Britanya siyasetini sarsan Brexit’i ve AP seçimlerini Oda tv yazarlarından Onur Özersin ile konuştuk.

‘MAY HEM BAŞBAKANLIK KOLTUĞUNDAN OLDU HEM DE BİR NEVİ SİYASİ KARİYERİNİ BİTİRDİ’

Onur Özersin’e göre, Britanya’nın AB ile yaptığı ve parlamentodan bir türlü geçmeyen Brexit Anlaşması’nın sonucunun Başbakan Theresa May’in koltuğuna mal olacağı daha en başından belliydi. AB’nin birlikten çıkışın önünü kesmek için Londra’yı zorlayan bir tutum aldığını belirten Özersin, birliğin Britanya’ya Gümrük Birliği içerisinde kalırken, söz hakkı vermeyen bir nevi Türkiye’nin şu anki pozisyonunu teklif ettiği ancak Londra için bunun kabul edilmesinin en baştan imkansız olduğunun altını çizdi:

Theresa May, Brexit'e kurban giden ikinci İngiliz başbakan oldu
“Bizler geçen kasım başında kendi aralarında yaptıkları Brexit anlaşmasının detaylarını öğrenebildik. Esasında en başta Avrupa Komisyonu, Brexit görüşmelerinin temsilcisi olarak liberal grubun başkanı Verhofstadt’ı seçti. Son AP seçiminden birinci çıktığı gözüken Brexit Parti’nin lideri Niger Farage, şöyle bir konuşma yapmıştı. “AB’de en İngiltere karşıtı kim var deseniz, Verhofstadt’ın ismini söylerdim ve siz onu Brexit temsilcisi olarak seçtiniz.
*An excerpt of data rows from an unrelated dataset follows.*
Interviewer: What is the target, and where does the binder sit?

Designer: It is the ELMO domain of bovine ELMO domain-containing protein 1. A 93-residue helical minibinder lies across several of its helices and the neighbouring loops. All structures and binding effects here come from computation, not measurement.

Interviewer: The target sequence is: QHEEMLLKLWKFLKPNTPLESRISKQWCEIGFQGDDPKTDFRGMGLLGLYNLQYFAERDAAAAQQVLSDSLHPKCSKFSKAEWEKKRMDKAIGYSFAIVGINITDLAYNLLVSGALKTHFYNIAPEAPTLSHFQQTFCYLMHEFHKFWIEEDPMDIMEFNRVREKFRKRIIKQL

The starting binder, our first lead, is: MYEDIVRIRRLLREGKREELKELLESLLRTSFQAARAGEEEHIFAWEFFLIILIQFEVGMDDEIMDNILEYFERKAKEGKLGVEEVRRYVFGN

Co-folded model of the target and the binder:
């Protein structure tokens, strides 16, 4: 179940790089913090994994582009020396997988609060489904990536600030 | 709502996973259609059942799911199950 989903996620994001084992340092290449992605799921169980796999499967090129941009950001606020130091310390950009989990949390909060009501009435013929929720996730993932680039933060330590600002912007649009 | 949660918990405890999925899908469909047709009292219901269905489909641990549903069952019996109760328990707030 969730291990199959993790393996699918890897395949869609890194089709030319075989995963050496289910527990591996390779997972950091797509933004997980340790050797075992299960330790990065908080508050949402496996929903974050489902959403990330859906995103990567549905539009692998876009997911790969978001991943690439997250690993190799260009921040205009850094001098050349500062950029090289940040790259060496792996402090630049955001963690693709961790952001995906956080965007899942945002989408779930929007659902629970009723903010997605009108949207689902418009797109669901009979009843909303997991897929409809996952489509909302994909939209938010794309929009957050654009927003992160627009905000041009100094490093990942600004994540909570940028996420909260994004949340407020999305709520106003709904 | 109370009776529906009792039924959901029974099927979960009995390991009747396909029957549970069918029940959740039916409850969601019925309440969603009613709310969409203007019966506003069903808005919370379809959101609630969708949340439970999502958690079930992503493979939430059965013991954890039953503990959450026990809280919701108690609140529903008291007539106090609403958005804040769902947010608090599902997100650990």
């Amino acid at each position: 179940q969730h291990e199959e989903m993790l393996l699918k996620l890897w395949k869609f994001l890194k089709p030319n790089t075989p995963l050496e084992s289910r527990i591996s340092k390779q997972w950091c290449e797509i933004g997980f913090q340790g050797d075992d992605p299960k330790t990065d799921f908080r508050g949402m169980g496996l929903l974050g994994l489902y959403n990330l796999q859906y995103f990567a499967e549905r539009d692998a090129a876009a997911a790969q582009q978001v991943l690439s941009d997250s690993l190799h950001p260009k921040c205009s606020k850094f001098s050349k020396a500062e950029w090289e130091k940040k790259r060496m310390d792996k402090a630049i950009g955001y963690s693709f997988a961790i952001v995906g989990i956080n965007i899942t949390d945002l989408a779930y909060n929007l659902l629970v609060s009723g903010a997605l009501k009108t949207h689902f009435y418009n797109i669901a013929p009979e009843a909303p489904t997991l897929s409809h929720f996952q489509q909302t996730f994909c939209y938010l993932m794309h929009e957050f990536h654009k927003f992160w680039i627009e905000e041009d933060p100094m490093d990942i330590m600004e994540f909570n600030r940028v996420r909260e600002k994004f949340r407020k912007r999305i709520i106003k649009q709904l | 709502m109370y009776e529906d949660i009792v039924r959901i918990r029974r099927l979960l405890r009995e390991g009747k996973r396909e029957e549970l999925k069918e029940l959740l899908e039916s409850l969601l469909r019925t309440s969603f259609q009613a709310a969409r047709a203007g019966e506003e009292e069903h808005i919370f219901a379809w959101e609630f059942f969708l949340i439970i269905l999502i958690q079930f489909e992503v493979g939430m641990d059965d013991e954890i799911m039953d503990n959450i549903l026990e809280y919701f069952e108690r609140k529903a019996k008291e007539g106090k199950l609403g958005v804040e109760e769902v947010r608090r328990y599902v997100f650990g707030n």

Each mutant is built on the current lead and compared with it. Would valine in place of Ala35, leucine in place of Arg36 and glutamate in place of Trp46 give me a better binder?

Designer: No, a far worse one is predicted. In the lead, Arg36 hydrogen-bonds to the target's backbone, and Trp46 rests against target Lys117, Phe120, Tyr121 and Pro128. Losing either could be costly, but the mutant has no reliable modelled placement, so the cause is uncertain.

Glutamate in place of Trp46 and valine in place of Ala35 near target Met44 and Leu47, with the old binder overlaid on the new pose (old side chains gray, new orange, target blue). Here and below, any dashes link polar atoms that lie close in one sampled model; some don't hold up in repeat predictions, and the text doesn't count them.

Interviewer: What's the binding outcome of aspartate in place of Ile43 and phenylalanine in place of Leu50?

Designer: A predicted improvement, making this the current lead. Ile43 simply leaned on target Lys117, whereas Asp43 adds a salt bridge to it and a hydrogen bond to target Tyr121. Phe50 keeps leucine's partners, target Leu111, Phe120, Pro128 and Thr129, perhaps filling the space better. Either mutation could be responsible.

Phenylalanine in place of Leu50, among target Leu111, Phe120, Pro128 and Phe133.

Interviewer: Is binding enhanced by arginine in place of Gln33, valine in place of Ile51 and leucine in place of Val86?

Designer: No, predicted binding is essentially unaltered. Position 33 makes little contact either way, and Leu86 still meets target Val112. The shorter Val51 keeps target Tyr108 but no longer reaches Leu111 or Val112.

AB’nin esas amacı İngiltere’ye ikinci referandumu yaptırmak ve ayrılığı mümkün olduğunca geciktirmek, İngiliz halkını bunaltmak.” Kasım başında Theresa May’in Brüksel’de görüşüp kabul ettiği anlaşmanın detayları ortaya çıktığında, o anlaşmayı parlamentoya onaylatmasının çok zor olduğu ortaya çıkmıştı. May’in Brexit görüşmeleri için atadığı temsilci bakan Dominic Raab, detaylar ilk çıktığında istifasını sundu ve sosyal medyadan May’e gönderdiği mektubu ve gerekçelerini açıkladı. Dominic Raab, burada ‘ülkenin birlikten ayrılırken, karar yetkisi olmamasına rağmen gümrük birliğine dahil edildiği ve AB’de tek taraflı olarak  çıkışı erteleyebilme, durdurabilme yetkisi olduğunu, bu sebepten dünyada hiçbir demokratik ülkenin bu anlaşmayı kabul edemeyeceğini’ söylemiş, istifasını vermişti. Zaten sonra birkaç bakan daha istifasını verdi. Parlamento oylamasına böyle gitti Brexit anlaşması. Kasımda detaylar belli olduğunda Alman gazetelerinde bile May’in bu anlaşmayı kabul ettirmesinin çok zor olduğu eğer kabul edilirse bir mucize gerçekleşeceği yorumları yapılmıştı. Aynen beklendiği gibi oldu. May üç defa denemesine rağmen reddedildi. Üçüncü defada bu kez parça parça onaylatmaya çalıştı, onların da tamamı reddedildi. May böylece hem başbakanlık koltuğundan oldu hem de bir nevi siyasi kariyerini bitirmiş oldu. Oysa May geçen sene başlarında AB’den çıktıktan sonra gümrük birliğinde kalmanın mümkün olmadığını söylüyordu. Brüksel’de ne konuşuldu, May nasıl ikna edildi, bilemiyoruz. Belki anılarını yazarsa öğrenebiliriz. Esasında AB niye böyle bir anlaşma yaptı sorusu var. AB bir nevi İngiltere’ye Türkiye’nin pozisyonunu teklif etmiş oldu. AB üyesi değil gümrük birliğine üye ama karar mekanizmasında yok. Yani aynı bugün Türkiye’nin gümrük birliği anlaşmasında olduğu gibi... İşte vekiller bunu reddetti.”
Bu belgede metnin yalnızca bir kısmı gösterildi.